Taggart D P, Young V, Hooper J, Kemp M, Walesby R, Magee P, Wright J E
Department of Cardiothoracic Surgery, London Chest Hospital.
Br Heart J. 1994 Feb;71(2):177-81. doi: 10.1136/hrt.71.2.177.
To examine the cardioprotective efficacy of allopurinol in patients undergoing elective coronary artery surgery.
Prospective randomised trial.
London teaching hospital.
Twenty patients with at least moderately good left ventricular function undergoing elective coronary artery surgery and requiring at least two bypass grafts.
Patients were randomised to receive allopurinol (1200 mg in two divided doses) or to act as controls.
The primary determinant of the efficacy of myocardial protection was serial measurement (preoperatively and subsequently at one, six, 24, and 72 hours after the end of cardiopulmonary bypass) of cardiac troponin T (cTnT) a highly sensitive and specific marker of myocardial damage. Additional evidence was provided by serial measurement of the MB-isoenzyme of creatine kinase (CK-MB) and myoglobin, ECG changes, and clinical outcome.
There was no significant difference in age, ejection fraction, number of grafts, bypass times, or cross clamp times between the two groups. In both groups there was a highly significant (p < 0.01) rise in cTnT, CK-MB, and myoglobin. Peak concentrations were reached between one (CK-MB and myoglobin) and six hours (cTnT) after the end of cardiopulmonary bypass. At 72 hours cTnT concentrations were six times higher than baseline concentrations whereas CK-MB and myoglobin were approximately double baseline concentrations. There was no significant difference in cTnT, CK-MB, or myoglobin between the allopurinol and control groups at any time. There was no diagnostic ECG evidence of perioperative infarction in any patient.

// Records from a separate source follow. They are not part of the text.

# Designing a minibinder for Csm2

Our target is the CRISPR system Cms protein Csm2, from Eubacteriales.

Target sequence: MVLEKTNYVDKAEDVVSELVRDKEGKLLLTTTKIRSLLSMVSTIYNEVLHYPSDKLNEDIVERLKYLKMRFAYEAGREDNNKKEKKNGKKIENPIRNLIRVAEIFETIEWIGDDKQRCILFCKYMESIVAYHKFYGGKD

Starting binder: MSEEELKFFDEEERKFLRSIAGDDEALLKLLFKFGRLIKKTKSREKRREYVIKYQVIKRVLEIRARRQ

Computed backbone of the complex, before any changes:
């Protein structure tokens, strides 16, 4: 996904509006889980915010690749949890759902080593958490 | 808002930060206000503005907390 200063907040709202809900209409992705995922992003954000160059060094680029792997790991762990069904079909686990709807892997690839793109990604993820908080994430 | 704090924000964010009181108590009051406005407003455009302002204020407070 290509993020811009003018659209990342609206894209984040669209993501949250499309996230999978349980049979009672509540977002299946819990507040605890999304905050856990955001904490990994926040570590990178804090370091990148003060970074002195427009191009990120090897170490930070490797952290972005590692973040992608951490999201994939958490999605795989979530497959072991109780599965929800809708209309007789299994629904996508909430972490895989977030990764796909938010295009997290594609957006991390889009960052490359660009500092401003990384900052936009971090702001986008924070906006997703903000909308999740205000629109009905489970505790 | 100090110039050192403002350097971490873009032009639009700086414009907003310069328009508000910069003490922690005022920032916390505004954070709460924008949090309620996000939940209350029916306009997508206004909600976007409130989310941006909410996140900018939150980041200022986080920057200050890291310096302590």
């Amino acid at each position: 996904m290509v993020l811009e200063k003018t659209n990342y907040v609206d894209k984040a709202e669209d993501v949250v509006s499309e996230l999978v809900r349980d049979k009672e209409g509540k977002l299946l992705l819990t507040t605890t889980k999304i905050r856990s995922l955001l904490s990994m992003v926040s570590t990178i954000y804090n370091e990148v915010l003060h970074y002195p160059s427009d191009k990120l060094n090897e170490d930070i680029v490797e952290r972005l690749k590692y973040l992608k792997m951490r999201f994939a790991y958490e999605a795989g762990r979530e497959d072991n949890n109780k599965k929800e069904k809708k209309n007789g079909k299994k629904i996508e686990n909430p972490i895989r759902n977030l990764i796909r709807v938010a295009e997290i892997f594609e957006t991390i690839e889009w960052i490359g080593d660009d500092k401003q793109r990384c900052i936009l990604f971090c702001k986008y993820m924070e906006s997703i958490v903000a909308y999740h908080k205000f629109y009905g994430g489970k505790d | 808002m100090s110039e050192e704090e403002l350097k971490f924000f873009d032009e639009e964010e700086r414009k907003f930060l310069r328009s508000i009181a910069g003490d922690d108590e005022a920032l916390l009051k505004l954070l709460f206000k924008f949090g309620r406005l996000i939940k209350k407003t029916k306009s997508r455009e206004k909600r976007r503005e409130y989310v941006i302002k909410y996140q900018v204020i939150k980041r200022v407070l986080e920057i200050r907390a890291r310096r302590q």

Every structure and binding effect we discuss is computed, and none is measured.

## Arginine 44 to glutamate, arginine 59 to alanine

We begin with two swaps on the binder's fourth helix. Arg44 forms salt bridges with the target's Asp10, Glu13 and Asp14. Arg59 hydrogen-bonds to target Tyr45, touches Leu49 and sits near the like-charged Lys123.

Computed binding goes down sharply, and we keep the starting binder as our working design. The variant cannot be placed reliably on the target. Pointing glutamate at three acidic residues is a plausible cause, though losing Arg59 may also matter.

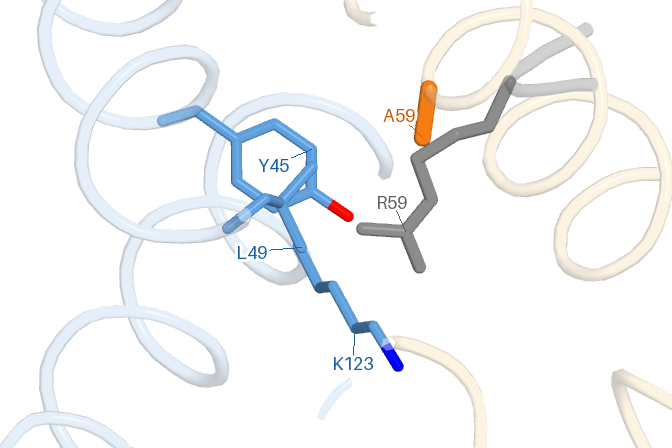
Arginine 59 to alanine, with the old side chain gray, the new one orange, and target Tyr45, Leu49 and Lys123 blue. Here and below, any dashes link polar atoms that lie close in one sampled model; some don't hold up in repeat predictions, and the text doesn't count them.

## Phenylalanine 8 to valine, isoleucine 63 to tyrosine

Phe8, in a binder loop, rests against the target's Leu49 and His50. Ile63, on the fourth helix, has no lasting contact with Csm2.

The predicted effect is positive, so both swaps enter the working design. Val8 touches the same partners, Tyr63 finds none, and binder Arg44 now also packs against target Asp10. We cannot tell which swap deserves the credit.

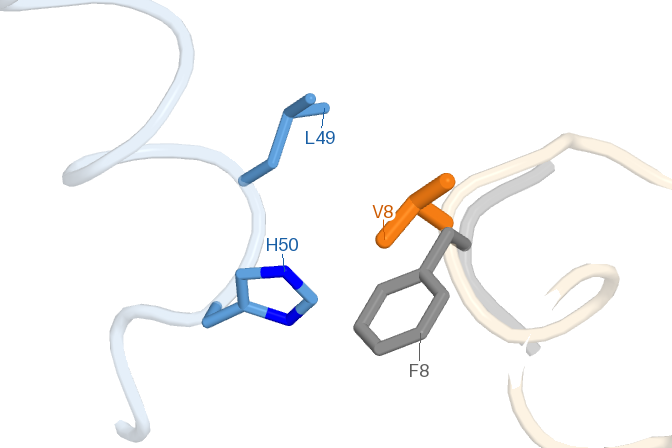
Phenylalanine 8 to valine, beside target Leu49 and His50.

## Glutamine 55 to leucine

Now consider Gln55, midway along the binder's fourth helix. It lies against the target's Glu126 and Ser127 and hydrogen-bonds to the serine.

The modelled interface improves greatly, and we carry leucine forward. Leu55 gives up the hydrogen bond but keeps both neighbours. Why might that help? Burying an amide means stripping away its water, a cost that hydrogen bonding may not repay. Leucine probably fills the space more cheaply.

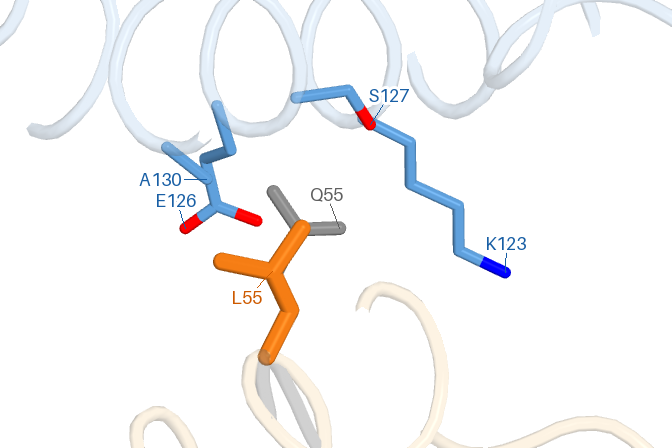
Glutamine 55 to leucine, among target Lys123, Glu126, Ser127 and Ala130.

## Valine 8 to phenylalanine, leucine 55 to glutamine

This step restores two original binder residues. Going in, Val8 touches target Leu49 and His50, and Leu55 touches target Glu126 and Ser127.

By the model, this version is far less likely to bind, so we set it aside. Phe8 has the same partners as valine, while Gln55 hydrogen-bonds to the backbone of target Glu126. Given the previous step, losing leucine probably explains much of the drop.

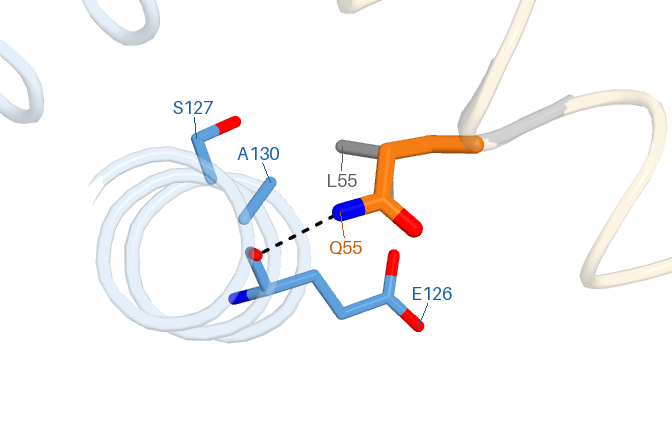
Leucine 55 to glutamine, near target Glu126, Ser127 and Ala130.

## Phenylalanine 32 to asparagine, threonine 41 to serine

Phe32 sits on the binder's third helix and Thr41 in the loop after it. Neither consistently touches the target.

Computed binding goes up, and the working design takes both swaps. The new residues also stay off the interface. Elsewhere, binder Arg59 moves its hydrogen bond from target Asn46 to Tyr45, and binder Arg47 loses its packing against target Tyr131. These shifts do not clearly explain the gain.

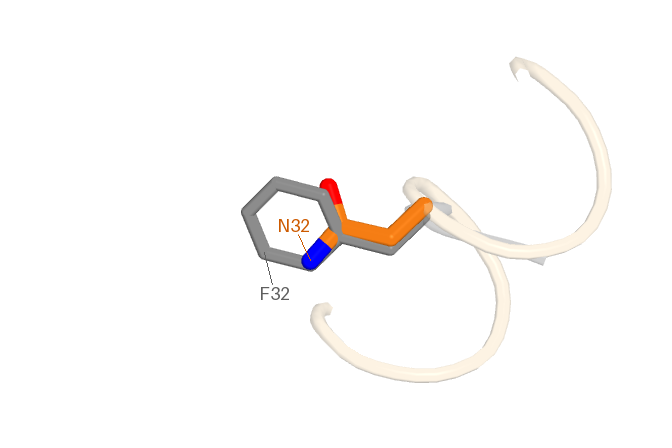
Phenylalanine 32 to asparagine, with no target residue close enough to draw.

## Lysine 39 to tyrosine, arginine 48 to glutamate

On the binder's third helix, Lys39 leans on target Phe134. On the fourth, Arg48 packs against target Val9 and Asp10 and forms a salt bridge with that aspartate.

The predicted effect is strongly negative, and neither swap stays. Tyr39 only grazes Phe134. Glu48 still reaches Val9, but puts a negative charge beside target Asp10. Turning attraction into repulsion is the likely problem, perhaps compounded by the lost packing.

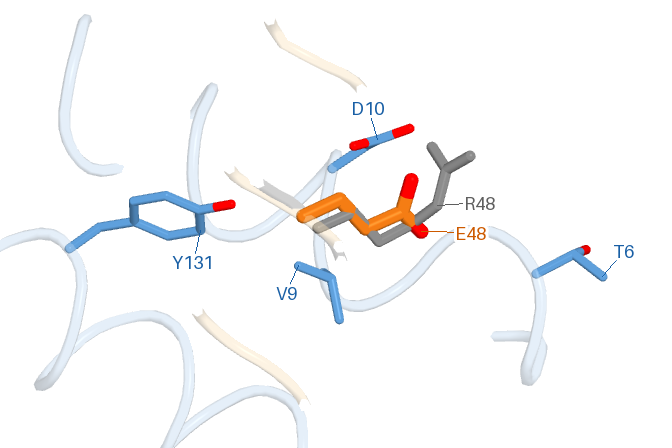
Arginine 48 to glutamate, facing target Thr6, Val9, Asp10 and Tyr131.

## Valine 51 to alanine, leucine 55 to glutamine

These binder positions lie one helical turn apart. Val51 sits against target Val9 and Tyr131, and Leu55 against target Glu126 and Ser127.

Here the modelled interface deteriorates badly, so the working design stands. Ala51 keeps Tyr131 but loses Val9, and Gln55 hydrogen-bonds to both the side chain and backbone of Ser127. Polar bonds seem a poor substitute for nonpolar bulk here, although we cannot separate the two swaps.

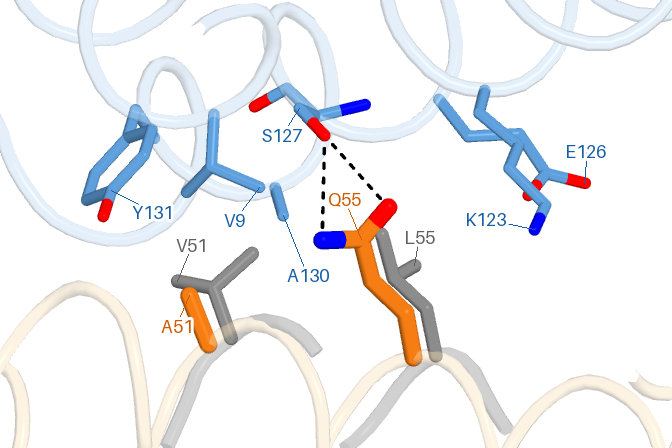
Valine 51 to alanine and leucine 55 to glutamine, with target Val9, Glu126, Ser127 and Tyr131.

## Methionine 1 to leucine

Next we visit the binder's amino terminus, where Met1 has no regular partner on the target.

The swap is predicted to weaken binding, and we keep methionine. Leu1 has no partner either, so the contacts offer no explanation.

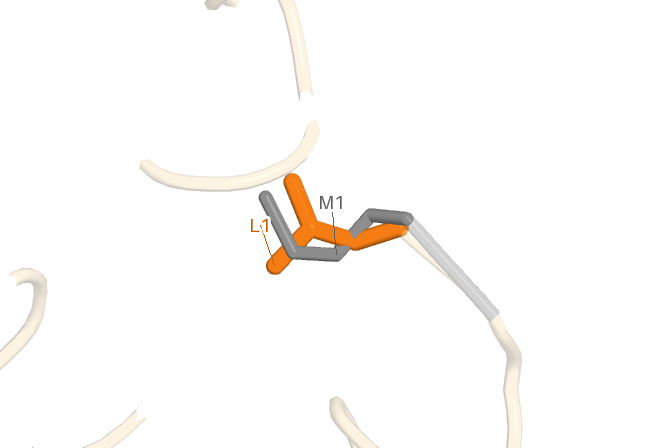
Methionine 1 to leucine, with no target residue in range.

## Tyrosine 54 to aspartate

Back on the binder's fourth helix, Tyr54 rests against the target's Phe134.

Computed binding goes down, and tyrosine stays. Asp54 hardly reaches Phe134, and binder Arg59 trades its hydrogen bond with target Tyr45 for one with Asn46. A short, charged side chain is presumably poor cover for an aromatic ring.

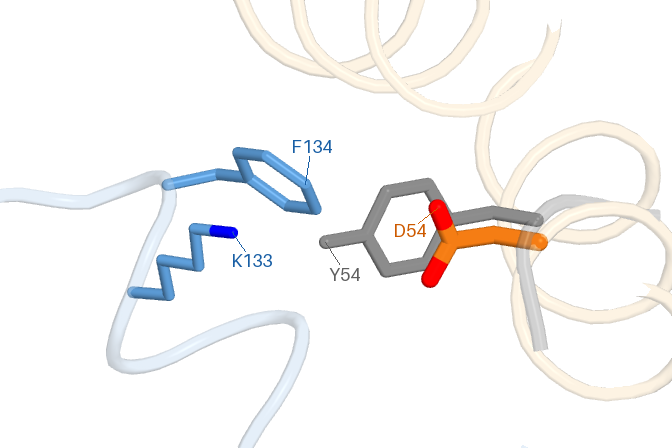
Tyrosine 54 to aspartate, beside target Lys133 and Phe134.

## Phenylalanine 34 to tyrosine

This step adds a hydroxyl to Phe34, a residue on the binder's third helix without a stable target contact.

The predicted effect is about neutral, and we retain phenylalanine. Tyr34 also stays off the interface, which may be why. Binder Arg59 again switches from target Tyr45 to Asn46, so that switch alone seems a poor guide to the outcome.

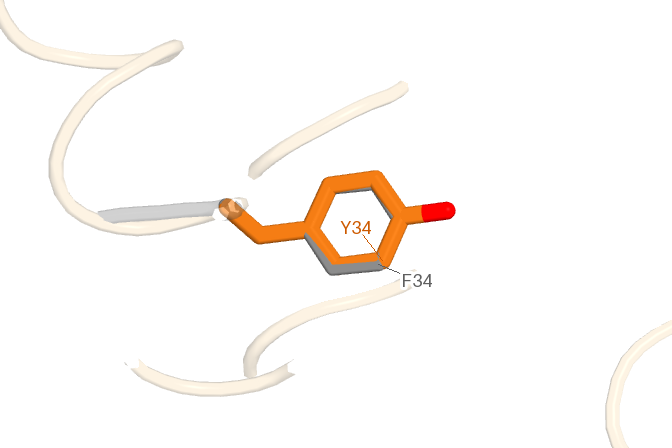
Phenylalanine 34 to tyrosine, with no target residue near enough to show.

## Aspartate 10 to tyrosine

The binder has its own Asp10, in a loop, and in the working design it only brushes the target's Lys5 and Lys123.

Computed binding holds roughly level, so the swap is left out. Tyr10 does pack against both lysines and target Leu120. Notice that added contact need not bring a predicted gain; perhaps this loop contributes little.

Unlike previous reports this study did not show that allopurinol had a cardioprotective effect in patients with good left ventricular function undergoing elective coronary artery surgery.
研究别嘌醇对择期冠状动脉手术患者的心脏保护作用。
前瞻性随机试验。
伦敦教学医院。
20例左心室功能至少中度良好、接受择期冠状动脉手术且至少需要两根搭桥血管的患者。
患者被随机分为两组,一组接受别嘌醇(1200毫克,分两次服用),另一组作为对照组。
心肌保护效果的主要决定因素是连续测量(术前以及体外循环结束后1、6、24和72小时)心肌肌钙蛋白T(cTnT),这是一种高度敏感且特异的心肌损伤标志物。通过连续测量肌酸激酶MB同工酶(CK-MB)、肌红蛋白、心电图变化和临床结局提供额外证据。
两组在年龄、射血分数、搭桥血管数量、体外循环时间或主动脉阻断时间方面无显著差异。两组患者的cTnT、CK-MB和肌红蛋白均显著升高(p<0.01)。体外循环结束后1小时(CK-MB和肌红蛋白)至6小时(cTnT)达到峰值浓度。72小时时,cTnT浓度比基线浓度高6倍,而CK-MB和肌红蛋白约为基线浓度的两倍。别嘌醇组和对照组在任何时间的cTnT、CK-MB或肌红蛋白水平均无显著差异。所有患者均无围手术期梗死的诊断性心电图证据。
与之前的报道不同,本研究未显示别嘌醇对左心室功能良好的择期冠状动脉手术患者有心脏保护作用。